Ja. Sie ist ein sehr politischer, junger Mensch, und sie unterstützt die Entscheidung ihrer Mutter, insofern diese Entscheidung in einem bestimmten Augenblick der Geschichte die richtige war – die Mutter hatte sich ja aus Solidarität mit den Armen entschieden. Deswegen mündet das Buch in die Begegnung mit Claudia. Ich hätte das Buch auf jeden Fall mit dieser Episode enden lassen, unabhängig von dem, was sie sagte. Ich wollte kein Happy End forcieren.
Sie hätten die Episode ans Ende gestellt, selbst wenn Claudia das Gegenteil gesagt hätte?
Natürlich.
Wie wurde Ihr Buch in Nicaragua aufgenommen?
Was meine alten Weggefährten von der Frente Sandinista angeht würde ich sagen: Das Schweigen ist absolut. Davon abgesehen, hat sich das Buch gut verkauft, 15.000 Mal, und das ist viel für ein kleines Land wie Nicaragua. Ich glaube, es wird viel gelesen.

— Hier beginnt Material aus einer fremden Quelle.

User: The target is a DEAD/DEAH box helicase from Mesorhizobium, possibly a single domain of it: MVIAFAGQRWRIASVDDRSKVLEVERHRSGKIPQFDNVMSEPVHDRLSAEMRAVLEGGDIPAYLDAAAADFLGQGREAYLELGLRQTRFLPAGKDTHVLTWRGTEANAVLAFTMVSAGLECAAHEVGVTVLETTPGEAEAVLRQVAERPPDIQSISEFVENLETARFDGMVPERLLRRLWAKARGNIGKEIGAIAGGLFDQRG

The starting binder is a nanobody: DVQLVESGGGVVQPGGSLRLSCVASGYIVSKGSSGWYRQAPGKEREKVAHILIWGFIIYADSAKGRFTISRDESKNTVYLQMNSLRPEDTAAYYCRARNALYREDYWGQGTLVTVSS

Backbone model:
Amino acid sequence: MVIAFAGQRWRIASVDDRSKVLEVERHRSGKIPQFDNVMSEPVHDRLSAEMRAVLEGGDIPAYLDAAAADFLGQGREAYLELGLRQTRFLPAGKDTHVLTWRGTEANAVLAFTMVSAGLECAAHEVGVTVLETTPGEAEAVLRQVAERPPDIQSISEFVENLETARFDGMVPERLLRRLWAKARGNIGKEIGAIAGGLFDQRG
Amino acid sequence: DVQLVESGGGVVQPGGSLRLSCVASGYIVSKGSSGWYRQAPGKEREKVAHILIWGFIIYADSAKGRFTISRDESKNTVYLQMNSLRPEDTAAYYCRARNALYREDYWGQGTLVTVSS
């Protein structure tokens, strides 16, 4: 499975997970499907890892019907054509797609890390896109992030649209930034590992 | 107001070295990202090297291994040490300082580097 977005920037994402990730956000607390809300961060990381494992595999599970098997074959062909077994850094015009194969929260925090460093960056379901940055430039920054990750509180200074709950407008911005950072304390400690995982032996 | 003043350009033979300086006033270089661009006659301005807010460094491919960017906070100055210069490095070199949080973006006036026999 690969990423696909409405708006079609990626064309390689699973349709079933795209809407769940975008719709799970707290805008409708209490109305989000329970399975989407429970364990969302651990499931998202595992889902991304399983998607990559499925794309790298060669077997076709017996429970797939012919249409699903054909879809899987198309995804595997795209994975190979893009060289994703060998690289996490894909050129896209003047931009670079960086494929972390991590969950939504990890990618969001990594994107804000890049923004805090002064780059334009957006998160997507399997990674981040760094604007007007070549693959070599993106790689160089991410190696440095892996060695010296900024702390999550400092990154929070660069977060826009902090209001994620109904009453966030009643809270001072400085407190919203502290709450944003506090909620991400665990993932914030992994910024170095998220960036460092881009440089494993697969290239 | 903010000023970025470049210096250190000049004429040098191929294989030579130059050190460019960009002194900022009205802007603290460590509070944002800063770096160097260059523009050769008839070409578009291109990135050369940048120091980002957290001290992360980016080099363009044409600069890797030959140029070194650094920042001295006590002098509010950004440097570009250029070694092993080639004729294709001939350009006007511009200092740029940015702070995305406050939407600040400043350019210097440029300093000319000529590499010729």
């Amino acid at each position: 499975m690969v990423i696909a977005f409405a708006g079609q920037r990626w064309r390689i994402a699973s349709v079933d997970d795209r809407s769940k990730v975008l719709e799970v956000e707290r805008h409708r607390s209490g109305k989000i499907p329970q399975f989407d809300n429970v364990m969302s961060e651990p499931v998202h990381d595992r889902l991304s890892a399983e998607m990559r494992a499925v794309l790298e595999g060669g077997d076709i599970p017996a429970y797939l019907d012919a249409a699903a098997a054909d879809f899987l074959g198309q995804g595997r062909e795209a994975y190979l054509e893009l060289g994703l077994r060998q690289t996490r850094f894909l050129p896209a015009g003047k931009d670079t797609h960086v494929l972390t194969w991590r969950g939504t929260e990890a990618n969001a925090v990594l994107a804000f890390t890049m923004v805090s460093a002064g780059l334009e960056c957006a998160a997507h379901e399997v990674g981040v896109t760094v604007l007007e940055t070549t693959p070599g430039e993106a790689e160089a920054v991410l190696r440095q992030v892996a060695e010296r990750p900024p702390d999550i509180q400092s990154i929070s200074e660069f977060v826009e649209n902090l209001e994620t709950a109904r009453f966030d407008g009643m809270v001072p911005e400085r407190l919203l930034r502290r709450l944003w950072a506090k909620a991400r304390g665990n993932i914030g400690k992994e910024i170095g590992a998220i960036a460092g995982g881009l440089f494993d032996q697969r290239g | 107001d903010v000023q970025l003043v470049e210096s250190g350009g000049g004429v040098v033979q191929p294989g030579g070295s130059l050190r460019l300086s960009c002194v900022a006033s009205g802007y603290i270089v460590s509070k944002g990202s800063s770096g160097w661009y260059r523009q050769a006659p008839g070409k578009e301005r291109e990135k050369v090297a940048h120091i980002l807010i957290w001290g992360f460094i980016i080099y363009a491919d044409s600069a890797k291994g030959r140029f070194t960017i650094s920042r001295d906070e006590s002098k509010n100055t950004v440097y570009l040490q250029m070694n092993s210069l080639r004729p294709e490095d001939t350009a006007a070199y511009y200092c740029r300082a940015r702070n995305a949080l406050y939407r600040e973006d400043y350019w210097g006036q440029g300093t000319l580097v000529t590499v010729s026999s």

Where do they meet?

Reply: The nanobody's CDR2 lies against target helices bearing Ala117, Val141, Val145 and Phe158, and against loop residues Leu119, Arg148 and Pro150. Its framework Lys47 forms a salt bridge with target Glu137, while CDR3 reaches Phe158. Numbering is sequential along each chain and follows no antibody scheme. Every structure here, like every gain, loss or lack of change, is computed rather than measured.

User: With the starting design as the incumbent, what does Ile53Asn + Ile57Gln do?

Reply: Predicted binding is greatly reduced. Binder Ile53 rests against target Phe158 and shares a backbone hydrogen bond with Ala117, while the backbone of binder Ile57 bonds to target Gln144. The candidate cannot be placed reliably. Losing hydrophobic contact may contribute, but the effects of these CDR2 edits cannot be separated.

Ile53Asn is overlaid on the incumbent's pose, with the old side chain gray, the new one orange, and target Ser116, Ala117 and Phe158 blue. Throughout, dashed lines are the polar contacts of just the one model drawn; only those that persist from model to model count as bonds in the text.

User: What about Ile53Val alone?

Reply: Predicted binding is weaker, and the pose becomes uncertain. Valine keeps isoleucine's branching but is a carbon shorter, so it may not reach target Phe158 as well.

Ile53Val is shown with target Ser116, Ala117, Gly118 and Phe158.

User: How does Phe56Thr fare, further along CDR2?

Wenn Sie sich an Ihre Zeit in der sandinistischen Regierung zurückerinnern, vermissen Sie nicht manchmal die Möglichkeit der Gestaltung, der Einflussnahme, die Macht?
Ich vermisse diesen Abschnitt meines Lebens, aber ich vermisse auch die Jahre, in denen ich Oppositionschef in der Nationalversammlung war. Das war, nachdem Violeta Chamorro zur Präsidentin gewählt geworden war. Die Rolle, die mir damals zufiel, war mindestens genauso wichtig wie die des Vizepräsidenten. Denn es war ein sehr heikler Augenblick für das Land. Ich arbeitete sehr eng mit dem Regierungschef Antonio Lacayo und mit Humberto Ortega, dem Chef der Streitkräfte, zusammen. Und ich glaube, wir drei haben eine gewisse Stabilisierung der Situation erreicht.
Hat es Ihr Schreiben beeinflusst, dass Sie politische Macht ausgeübt haben?
Früher zog ich es vor, mich von politischen Themen beim Schreiben fern zu halten. Ich wollte das, was ich schrieb, nicht mit der Gegenwart belasten, mit der politischen Aktion. Es erschien mir immer schon gefährlich, innerhalb der Literatur Stellung zu beziehen. Denn das schwächt die Unbeugsamkeit, die Literatur haben muss. Doch im Grunde genommen sollte man auch unter literarischen Gesichtspunkten die politische Erfahrung nicht verachten, vor allem nicht die Erfahrung der Macht. Schließlich bildet die Macht, neben der Liebe, dem Tod und dem Wahnsinn, eines der ewigen Themen der Literatur. Und ich kann von mir behaupten, dass ich die Macht von innen kenne.
Ist die politische Macht verwandt mit der Macht, die ein Schriftsteller über seine Figuren hat?
Nein, das hat nichts miteinander zu tun. Ich glaube, dass es sehr schwierig ist, von Macht zu reden, die ein Autor über seine Figuren ausübt. Der Prozess des Schreibens gleicht einem lebenden Organismus. Die Figuren haben ihre eigene Kraft.
Sind es die Figuren, die die Macht ausüben?
Ja, sie emanzipieren sich von mir, führen ihr eigenes Leben, egal, ob ich das will oder nicht.